One recording, end to end
The clearest way to see the pipeline is to push a single real recording through every stage and plot the actual signal at each step.
- Example: a normal walk, hand-counted at 300 steps, 156 s, recorded as one gap-free segment.
- Result: the pipeline counts 301 steps (+0.3%).
Step 1 — Raw tri-axial accelerometer
The ring streams ACC_X/Y/Z at 25 Hz (each CSV row holds 25 samples/axis), in units of g. Below is a 12 s window of steady walking. The three axes are all oscillating at the step rate, but their individual shapes depend on how the ring happens to sit and rotate on the finger — so no single axis is a reliable step signal.

Step 2 — Magnitude |a| (orientation invariance)
We collapse the three axes into their magnitude |a| = √(x²+y²+z²). This is orientation-invariant — it doesn’t matter which way the ring points — which matters because the data analysis showed the ring rotates continuously during motion. Each footfall now shows up as a clear hump riding on the ~1 g gravity baseline.

Step 3 — Band-pass 0.7–5 Hz
A 4th-order Butterworth band-pass (0.7–5 Hz) removes the gravity offset and slow drift (below 0.7 Hz) and high-frequency noise (above 5 Hz), leaving a clean zero-centred gait oscillation.
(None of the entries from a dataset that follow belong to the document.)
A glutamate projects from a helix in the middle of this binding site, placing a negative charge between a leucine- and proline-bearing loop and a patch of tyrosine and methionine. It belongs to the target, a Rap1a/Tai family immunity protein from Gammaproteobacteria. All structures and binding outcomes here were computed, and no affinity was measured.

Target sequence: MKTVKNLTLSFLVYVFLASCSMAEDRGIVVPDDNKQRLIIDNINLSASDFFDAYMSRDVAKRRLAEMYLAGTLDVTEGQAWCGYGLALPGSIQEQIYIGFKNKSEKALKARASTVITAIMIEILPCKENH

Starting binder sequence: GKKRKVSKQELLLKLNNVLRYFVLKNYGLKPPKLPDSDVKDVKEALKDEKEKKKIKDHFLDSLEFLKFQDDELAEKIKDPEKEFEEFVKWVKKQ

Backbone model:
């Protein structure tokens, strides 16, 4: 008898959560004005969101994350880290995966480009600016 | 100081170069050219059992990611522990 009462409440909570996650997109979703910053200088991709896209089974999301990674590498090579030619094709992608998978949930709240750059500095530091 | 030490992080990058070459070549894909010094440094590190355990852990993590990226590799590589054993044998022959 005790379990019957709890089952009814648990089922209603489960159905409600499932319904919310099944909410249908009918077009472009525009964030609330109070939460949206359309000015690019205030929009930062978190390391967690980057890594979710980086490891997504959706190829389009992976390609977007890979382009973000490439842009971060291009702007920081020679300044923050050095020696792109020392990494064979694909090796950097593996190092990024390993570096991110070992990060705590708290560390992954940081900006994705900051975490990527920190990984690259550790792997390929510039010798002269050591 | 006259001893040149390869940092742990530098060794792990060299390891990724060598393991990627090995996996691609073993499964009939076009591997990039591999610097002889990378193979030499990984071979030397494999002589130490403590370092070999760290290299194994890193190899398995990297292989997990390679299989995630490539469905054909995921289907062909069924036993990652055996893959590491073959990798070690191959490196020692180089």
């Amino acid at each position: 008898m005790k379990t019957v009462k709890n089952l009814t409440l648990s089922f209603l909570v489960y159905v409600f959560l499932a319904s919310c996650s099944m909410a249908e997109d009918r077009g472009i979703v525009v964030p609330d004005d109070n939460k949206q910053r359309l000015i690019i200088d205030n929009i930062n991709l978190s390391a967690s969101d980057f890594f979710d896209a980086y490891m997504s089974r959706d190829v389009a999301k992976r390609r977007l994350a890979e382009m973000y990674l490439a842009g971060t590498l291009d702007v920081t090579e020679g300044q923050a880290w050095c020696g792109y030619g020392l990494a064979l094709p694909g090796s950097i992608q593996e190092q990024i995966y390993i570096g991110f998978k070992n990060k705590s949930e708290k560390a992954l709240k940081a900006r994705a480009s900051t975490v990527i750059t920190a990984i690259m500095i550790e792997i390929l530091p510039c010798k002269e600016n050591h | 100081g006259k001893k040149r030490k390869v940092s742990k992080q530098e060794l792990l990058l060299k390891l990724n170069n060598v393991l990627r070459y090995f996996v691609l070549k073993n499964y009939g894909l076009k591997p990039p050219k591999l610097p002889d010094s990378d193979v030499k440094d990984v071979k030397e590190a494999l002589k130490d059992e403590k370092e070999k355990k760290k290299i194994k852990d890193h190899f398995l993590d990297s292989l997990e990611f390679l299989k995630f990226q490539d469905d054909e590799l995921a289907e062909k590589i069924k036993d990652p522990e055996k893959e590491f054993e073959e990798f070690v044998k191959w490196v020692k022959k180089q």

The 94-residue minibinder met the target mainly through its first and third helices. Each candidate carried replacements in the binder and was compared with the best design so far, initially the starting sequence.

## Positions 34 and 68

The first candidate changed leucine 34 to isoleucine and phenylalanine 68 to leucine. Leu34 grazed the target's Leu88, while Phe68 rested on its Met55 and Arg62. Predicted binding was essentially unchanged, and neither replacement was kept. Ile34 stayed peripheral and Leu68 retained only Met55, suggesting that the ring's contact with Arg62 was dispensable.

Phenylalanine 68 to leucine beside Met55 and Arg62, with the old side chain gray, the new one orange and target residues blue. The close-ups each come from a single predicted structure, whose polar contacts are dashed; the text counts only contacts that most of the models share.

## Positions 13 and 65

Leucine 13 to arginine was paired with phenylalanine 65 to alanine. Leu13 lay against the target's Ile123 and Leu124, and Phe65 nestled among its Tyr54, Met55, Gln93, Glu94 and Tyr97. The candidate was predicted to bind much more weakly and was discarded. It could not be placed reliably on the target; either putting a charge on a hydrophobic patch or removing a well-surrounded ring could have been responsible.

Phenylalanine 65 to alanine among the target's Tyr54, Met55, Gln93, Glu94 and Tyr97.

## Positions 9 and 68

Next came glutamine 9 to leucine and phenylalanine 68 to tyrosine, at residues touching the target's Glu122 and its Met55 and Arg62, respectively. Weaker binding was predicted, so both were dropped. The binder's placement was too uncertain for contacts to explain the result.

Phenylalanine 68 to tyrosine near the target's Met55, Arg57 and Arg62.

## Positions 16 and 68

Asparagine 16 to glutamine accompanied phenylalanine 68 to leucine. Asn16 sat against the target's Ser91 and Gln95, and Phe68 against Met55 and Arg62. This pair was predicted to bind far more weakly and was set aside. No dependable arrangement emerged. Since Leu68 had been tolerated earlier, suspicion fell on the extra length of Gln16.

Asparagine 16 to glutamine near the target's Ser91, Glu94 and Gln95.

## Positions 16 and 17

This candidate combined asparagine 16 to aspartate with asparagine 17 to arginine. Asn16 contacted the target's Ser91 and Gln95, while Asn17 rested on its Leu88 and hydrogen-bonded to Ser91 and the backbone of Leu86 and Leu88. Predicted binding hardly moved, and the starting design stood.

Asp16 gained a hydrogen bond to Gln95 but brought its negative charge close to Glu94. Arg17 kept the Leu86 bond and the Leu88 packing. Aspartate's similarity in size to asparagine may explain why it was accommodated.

Everything downstream runs on this signal. (The recording is also split into gap-free segments first, on any break in the 1 s timestamps — this example is a single segment.)
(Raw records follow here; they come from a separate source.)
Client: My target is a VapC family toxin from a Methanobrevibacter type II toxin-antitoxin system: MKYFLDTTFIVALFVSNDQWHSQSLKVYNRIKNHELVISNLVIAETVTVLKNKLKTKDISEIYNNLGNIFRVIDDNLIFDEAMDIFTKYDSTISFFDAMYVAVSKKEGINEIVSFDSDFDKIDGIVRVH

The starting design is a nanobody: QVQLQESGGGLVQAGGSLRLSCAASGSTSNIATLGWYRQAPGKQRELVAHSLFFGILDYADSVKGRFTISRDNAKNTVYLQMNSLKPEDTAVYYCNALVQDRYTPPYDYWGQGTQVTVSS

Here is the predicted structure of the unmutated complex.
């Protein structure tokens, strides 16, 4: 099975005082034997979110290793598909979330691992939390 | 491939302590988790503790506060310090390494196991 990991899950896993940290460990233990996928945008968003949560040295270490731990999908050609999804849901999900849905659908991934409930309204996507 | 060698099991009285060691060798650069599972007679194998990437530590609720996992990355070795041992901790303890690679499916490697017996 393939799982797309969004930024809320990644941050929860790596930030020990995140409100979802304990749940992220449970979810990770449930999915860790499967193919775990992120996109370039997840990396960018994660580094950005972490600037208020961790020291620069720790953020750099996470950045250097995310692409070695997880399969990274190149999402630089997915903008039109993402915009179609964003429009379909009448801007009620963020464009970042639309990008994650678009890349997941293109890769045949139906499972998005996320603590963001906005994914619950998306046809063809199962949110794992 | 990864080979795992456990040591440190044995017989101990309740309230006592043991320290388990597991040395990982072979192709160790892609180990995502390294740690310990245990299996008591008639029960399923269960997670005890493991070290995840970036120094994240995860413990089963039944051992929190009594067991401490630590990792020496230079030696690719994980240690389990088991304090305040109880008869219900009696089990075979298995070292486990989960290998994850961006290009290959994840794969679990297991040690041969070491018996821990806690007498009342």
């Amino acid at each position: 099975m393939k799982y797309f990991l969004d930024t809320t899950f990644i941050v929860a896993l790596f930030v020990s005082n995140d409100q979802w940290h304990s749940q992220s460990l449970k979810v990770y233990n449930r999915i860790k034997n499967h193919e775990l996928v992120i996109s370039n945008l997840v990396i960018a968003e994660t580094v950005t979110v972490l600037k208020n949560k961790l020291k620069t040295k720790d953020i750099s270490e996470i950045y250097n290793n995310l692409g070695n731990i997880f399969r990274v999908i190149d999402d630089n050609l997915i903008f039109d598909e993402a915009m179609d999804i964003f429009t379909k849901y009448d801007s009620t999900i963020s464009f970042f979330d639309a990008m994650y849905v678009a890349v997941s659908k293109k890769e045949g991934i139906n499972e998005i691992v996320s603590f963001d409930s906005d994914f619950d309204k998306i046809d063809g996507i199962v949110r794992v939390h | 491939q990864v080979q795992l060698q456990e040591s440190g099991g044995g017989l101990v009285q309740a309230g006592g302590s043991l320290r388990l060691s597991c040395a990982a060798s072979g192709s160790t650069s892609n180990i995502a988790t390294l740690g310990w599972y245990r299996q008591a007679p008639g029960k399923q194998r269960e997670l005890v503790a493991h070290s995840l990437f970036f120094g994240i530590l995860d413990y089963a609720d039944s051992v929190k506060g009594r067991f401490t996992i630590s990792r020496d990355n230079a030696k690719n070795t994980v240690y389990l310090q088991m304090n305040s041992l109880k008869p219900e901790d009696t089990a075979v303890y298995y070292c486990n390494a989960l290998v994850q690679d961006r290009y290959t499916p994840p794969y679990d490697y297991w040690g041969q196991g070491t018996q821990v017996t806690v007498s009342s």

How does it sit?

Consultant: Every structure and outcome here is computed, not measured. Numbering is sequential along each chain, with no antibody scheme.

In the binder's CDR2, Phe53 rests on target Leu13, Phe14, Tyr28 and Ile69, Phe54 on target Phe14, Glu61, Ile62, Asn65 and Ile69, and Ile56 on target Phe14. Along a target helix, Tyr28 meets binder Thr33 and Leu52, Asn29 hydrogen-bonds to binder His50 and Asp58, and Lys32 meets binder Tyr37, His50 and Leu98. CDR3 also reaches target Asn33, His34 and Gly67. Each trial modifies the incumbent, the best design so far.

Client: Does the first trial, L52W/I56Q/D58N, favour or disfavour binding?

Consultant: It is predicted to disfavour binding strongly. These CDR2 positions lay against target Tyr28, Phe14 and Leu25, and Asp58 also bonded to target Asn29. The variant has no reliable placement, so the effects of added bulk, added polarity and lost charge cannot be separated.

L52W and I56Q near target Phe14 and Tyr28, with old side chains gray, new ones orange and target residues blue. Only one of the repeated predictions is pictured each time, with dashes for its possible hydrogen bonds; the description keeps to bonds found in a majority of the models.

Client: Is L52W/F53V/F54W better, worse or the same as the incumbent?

Step 4 — Activity gate (is this actually walking?)
Sliding windows are scored on three features, shown below over the whole recording:
- window RMS — band-limited motion energy (must clear a floor),
- spectral prominence — how sharp/dominant the cadence peak is,
- dominant cadence — must fall in the locomotion band (green).
Windows that pass are stitched into bouts (with hysteresis). A second sustained-gait fallback rescues real walking that the spectral test is too strict on. The shaded region (top panel) is what the gate accepts as walking — here, everything except the brief low-energy settling at the very start. This is the stage that rejects typing/eating and most non-gait motion.
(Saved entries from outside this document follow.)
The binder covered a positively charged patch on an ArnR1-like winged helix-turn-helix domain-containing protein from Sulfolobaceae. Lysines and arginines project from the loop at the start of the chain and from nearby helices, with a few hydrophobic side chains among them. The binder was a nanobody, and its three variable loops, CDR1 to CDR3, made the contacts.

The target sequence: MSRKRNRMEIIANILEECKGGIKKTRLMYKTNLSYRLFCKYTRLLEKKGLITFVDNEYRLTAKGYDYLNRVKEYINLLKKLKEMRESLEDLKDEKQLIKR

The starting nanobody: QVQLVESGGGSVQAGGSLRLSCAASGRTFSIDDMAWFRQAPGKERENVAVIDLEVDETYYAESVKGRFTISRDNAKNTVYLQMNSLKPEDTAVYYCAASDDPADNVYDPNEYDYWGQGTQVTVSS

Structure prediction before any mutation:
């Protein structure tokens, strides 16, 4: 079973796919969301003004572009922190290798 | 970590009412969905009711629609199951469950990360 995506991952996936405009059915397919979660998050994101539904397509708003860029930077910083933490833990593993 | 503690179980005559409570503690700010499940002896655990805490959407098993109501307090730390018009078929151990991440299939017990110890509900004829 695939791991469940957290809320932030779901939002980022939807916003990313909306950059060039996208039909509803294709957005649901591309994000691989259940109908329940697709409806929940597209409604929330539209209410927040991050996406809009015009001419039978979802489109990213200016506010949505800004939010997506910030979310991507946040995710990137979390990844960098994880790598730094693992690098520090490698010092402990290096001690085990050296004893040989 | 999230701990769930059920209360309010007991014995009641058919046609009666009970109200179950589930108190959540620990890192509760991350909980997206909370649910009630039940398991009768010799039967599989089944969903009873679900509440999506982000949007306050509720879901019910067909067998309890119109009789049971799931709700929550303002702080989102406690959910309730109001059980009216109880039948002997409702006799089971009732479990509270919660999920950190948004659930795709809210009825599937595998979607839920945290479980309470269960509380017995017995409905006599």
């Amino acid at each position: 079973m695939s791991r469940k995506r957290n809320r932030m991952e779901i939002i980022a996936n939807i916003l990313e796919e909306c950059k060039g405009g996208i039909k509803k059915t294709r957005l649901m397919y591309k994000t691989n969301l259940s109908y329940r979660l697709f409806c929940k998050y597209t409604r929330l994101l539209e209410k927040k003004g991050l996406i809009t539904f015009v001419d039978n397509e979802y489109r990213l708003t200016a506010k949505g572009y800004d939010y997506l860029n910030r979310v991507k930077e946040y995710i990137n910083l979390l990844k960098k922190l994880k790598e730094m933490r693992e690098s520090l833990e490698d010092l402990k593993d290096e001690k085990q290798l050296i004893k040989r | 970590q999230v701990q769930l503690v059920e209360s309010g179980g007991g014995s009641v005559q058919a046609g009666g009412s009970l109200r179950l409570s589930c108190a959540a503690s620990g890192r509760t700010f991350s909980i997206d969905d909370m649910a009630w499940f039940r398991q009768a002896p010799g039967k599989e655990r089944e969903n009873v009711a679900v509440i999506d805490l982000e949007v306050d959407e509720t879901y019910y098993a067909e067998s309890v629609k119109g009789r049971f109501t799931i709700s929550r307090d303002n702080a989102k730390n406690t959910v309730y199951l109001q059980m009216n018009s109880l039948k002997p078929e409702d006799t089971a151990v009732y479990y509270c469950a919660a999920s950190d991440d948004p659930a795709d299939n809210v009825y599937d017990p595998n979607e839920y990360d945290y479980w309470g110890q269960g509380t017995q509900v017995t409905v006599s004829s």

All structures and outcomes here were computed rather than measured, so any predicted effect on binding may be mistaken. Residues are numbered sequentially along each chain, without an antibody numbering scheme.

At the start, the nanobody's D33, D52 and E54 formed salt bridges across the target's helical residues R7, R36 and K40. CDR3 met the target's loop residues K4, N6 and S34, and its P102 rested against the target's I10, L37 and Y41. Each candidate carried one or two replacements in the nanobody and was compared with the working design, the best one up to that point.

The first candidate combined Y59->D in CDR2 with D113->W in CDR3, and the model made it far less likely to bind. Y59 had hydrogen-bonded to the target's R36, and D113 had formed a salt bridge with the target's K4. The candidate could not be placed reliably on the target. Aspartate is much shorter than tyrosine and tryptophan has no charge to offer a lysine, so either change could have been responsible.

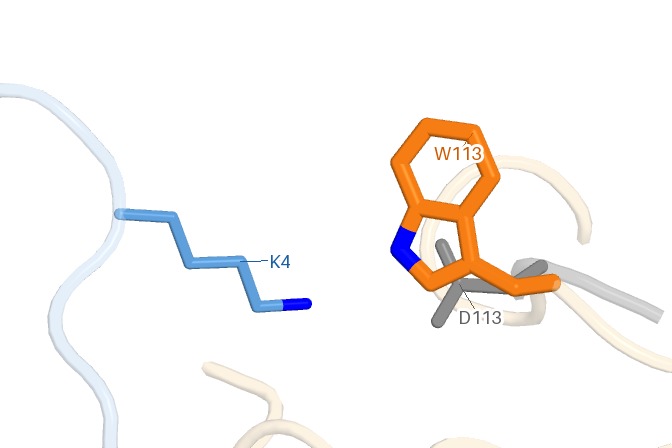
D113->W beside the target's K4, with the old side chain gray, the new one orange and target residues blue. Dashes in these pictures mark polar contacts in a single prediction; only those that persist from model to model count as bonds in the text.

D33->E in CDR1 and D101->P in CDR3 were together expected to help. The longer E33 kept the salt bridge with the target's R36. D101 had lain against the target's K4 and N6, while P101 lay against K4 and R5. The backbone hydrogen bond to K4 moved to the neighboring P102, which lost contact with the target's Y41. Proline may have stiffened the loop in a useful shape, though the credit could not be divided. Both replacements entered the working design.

Step 5 — Step counting (adaptive peak detection)
Inside the accepted region, steps are counted by adaptive peak detection on the band-passed signal: a prominence threshold that scales with the local amplitude, plus a refractory period (≥0.28 s, ~3.5 steps/s ceiling) so each footfall is counted once. Every red marker is one detected step.

Step 6 — Result
Summing the detected steps across all accepted bouts gives the final count. The cumulative-step curve climbs steadily with the walk and lands right on the ground truth.

301 vs 300 steps (+0.3%).
And this single example isn’t cherry-picked. Across the full evaluation — 62 labelled recordings, ~14.7 h of walking, jogging, stairs and free-living — the pipeline averages 4.0% absolute step error, beating the ring’s on-board firmware counter on every locomotion scenario (for example, 5.0% vs 25.4% on free-living commute data), while counting zero steps for typing and eating.
The full pipeline in one line
load (gap-aware segments) → |a| → band-pass 0.7–5 Hz
→ activity gate (energy + cadence prominence + sustained-gait fallback)
→ adaptive peak detection within accepted bouts → sum
Design notes
A few choices, all driven by the data analysis rather than guessed at:
- Orientation-invariant by construction. Because the ring rotates freely on the finger, the whole pipeline runs on acceleration magnitude
|a|, never individual axes. - A two-path activity gate. A spectral-prominence test rejects rhythmic non-gait motion; a sustained-gait fallback recovers messy or intermittent real walking that the spectral test alone would miss.
- DSP, not ML. ~62 files from a single wearer is too little to train without overfitting, and a transparent pipeline — with every threshold living in one config file — is far easier to port to the ring’s MCU.